• quasi-Toeplitz matrices
• quasi-birth-and-death processes
• matrix equations
• shifting technique

In this thesis, we study methods for computing the invariant probability measure for certain quasi-birth-and-death Markov chains. In particular, we consider the situation of a double QBD, whose transition matrix has the infinite, block-tridiagonal and almost block-Toeplitz form of a QBD, with blocks which are infinite, tridiagonal and almost Toeplitz. This class includes classic situations like the reflected random walk in the quarter plane and the tandem Jackson queue.

For QBDs, the problem of finding the invariant measure can be reduced to computing the minimal non-negative solution of quadratic matrix equations. A lot of literature exists about it in the case of finite-dimensional blocks.
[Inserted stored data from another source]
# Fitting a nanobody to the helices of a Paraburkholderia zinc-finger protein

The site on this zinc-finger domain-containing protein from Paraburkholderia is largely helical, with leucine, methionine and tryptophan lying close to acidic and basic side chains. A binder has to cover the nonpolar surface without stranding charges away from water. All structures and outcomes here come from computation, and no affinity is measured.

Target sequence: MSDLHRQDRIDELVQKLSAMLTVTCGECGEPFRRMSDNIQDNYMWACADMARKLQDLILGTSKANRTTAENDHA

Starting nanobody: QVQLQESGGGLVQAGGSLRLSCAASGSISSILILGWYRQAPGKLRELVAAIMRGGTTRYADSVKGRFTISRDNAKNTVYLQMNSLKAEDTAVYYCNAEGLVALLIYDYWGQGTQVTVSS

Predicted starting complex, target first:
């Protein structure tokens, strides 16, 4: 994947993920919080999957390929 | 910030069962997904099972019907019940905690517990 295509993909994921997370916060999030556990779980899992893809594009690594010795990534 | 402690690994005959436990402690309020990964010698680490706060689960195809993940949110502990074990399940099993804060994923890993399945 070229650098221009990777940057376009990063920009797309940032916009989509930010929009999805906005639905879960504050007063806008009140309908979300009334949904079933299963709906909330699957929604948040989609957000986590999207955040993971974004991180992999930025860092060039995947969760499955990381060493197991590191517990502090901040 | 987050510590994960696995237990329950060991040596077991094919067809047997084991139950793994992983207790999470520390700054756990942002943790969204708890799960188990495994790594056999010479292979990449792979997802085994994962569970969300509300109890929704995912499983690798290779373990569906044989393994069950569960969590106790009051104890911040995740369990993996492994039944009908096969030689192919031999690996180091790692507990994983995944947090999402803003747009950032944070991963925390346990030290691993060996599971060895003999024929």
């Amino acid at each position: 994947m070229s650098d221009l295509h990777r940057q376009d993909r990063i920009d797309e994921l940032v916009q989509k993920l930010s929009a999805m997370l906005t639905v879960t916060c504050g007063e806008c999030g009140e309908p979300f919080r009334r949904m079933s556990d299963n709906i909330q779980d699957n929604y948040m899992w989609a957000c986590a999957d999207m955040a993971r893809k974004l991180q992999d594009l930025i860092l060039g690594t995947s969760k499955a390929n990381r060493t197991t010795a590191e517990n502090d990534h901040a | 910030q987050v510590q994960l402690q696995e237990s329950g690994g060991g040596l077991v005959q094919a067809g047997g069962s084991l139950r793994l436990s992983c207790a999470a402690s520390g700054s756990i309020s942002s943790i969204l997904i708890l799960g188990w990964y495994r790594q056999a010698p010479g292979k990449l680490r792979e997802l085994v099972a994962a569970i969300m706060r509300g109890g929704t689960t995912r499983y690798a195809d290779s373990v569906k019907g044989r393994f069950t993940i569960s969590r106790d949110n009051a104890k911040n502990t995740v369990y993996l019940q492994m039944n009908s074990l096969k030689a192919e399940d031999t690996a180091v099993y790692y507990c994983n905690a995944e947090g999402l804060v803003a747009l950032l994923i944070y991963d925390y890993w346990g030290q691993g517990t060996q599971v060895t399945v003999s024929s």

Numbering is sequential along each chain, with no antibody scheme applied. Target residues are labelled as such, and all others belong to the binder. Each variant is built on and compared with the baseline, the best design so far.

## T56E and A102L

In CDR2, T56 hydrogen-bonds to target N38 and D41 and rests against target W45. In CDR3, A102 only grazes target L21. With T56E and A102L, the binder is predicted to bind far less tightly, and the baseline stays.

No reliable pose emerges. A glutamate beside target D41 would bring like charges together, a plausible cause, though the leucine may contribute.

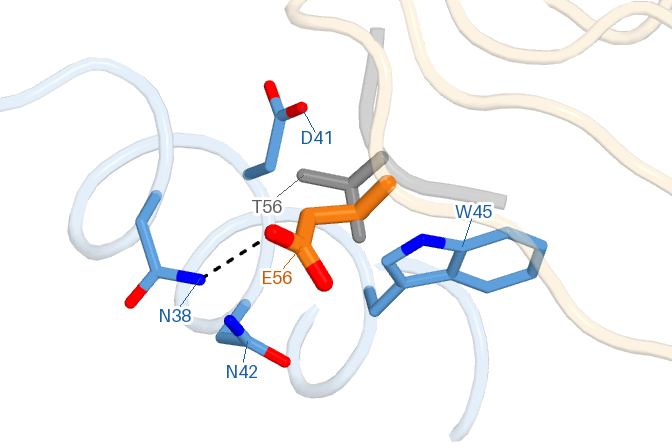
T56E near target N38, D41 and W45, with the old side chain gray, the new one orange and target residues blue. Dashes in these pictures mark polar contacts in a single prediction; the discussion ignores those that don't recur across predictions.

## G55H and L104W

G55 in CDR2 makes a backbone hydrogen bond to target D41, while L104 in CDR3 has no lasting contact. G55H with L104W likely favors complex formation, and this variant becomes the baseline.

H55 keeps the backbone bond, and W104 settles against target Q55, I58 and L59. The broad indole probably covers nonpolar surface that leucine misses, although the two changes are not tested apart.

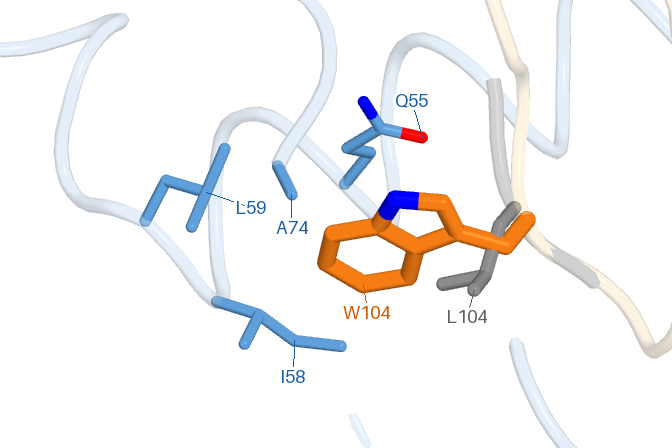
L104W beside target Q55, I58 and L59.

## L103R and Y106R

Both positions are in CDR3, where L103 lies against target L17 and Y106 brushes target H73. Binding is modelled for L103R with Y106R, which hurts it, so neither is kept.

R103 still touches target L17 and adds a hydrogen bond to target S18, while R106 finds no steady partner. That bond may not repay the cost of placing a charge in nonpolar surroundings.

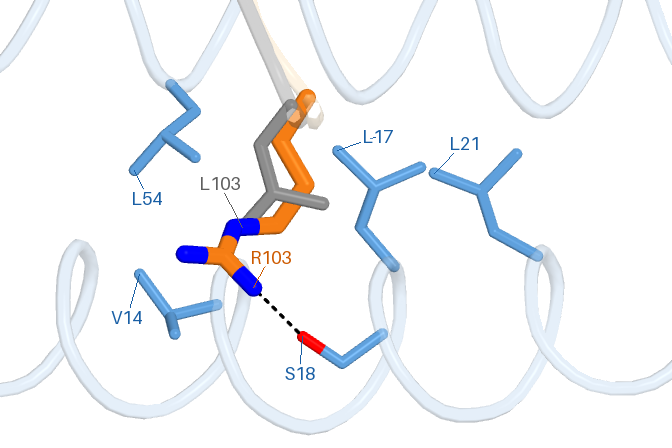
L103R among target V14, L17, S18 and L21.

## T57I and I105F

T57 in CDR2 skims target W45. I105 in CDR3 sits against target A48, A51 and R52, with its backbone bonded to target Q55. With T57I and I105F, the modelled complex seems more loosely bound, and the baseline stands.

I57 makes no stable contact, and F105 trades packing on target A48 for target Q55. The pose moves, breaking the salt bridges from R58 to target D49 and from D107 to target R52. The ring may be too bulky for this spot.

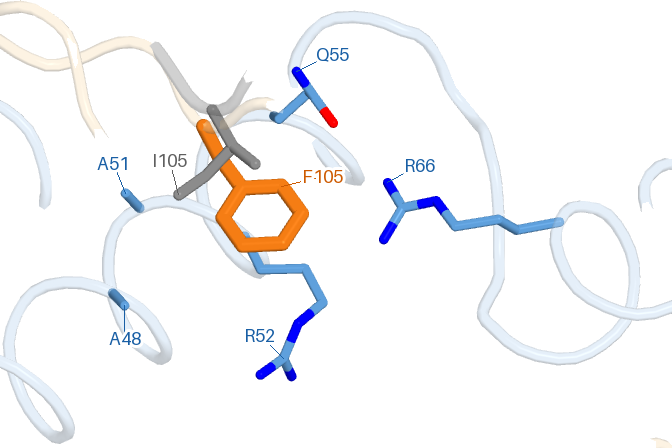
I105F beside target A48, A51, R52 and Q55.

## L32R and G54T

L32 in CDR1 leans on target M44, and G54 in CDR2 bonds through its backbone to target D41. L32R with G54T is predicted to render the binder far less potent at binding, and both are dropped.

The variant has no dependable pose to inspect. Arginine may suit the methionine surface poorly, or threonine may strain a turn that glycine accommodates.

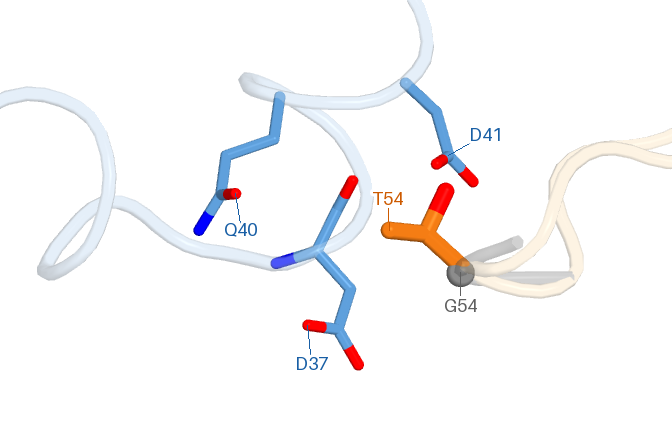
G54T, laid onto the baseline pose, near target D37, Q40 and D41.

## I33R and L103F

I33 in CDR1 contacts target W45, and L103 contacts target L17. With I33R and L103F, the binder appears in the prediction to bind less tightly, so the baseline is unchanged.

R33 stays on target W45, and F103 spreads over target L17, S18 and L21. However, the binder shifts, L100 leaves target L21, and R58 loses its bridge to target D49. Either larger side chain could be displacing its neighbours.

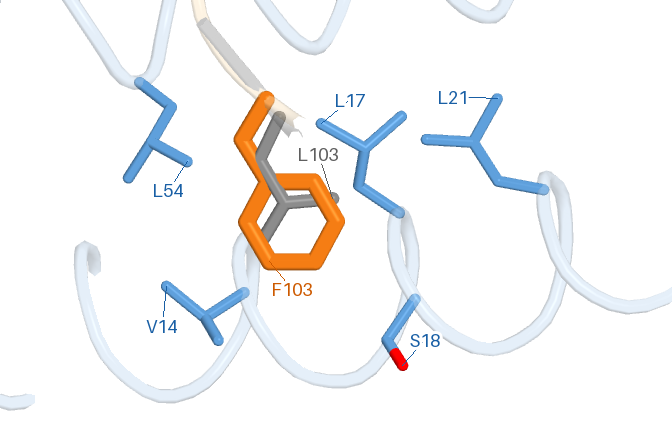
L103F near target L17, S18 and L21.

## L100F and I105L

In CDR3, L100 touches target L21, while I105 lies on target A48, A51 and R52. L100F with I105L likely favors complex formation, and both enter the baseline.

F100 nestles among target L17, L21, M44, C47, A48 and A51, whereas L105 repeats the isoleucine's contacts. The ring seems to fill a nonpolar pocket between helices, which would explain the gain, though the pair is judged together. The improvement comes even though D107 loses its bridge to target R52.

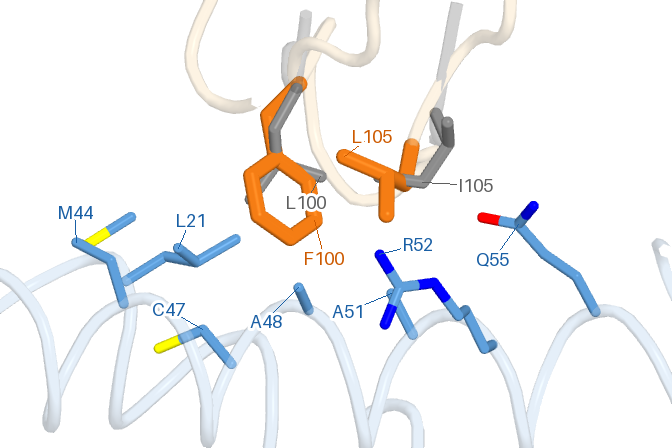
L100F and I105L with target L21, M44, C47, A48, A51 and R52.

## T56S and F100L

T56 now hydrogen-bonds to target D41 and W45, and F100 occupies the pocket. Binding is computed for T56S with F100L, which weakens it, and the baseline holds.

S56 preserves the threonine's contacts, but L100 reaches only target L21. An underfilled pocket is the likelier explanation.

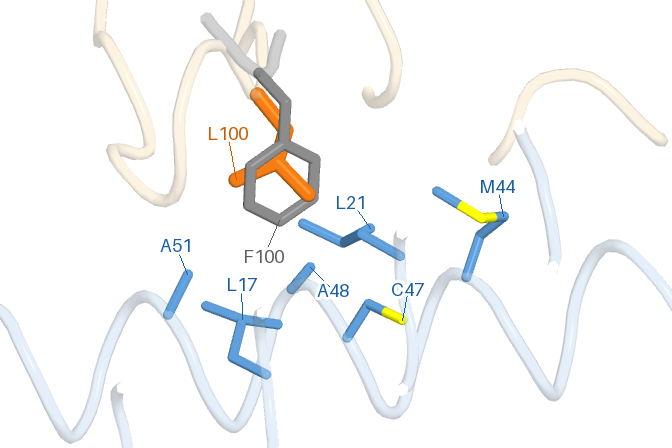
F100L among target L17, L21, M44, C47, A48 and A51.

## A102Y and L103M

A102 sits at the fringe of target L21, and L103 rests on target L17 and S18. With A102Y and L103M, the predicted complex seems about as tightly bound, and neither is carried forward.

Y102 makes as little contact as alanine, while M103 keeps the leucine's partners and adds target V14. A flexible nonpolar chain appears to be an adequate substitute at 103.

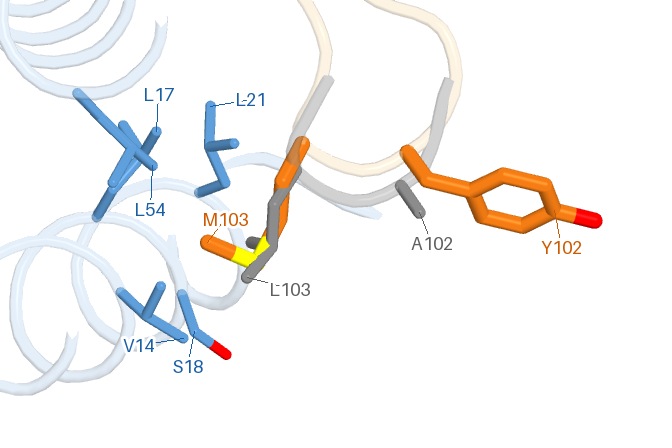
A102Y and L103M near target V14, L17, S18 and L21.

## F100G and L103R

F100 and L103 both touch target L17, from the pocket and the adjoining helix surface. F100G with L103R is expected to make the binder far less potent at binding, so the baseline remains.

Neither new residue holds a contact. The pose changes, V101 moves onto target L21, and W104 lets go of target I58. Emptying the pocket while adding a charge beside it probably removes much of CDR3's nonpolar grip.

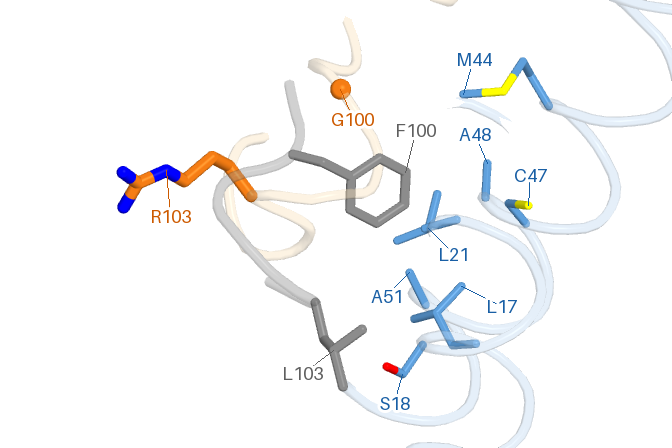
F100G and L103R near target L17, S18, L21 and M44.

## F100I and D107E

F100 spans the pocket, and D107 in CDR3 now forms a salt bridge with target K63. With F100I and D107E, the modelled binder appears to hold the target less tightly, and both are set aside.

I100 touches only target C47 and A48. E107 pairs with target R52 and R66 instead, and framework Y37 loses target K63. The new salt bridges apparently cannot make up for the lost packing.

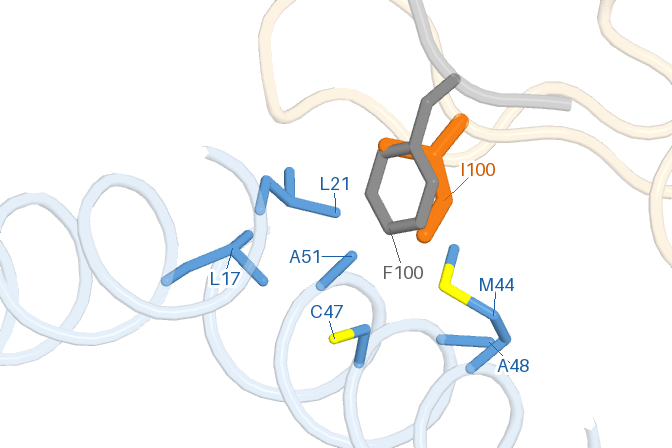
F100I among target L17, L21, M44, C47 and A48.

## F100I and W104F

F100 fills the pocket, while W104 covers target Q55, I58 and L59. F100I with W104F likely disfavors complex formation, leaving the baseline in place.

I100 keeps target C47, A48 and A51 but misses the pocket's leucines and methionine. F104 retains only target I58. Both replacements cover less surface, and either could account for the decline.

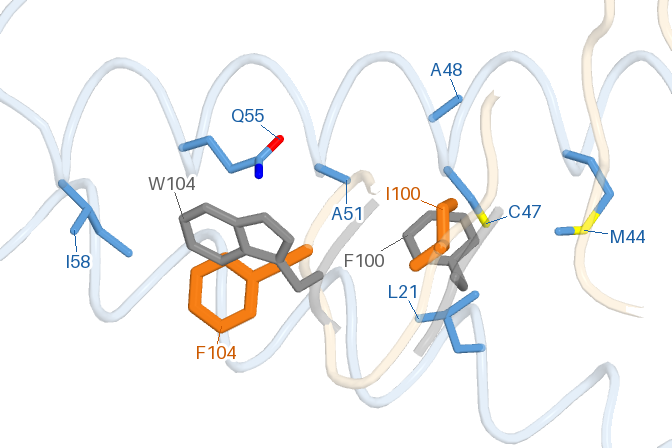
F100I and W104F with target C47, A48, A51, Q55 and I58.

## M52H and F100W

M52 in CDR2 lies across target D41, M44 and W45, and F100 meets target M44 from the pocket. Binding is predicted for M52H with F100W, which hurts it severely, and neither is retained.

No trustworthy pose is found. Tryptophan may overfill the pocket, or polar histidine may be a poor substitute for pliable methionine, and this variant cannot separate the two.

For the infinite-dimensional case, recently has been introduced an approach based quasi-Toeplitz matrices, which relies on solving matrix equations in a suitable Banach algebra. Other techniques exist. For example, the "truncation and augmentation" method by Taylor and Latouche, and the compensation approach by Adan.

The aim of this work is to describe the approach based on quasi-Toeplitz matrices and to improve the existing theory in order to handle problematic cases.

A description of the algebra of quasi-Toeplitz matrices is given, with attention to computational issues like the effects of truncation and arithmetic operations. The relation between a suitable factorization of a Laurent matrix polynomial and the solutions of matrix equations is shown. This allows us to prove the quadratic convergence of a classic algorithm, the cyclic reduction. Conditions for the solutions to be quasi-Toeplitz matrices are given, with attention to problematic cases in which this does not happen. To deal with these cases, we introduce a new matrix algebra which extends the class of Quasi-Toeplitz matrices and contains solutions of problematic cases, and we use a shifting technique to solve equations in the extended class.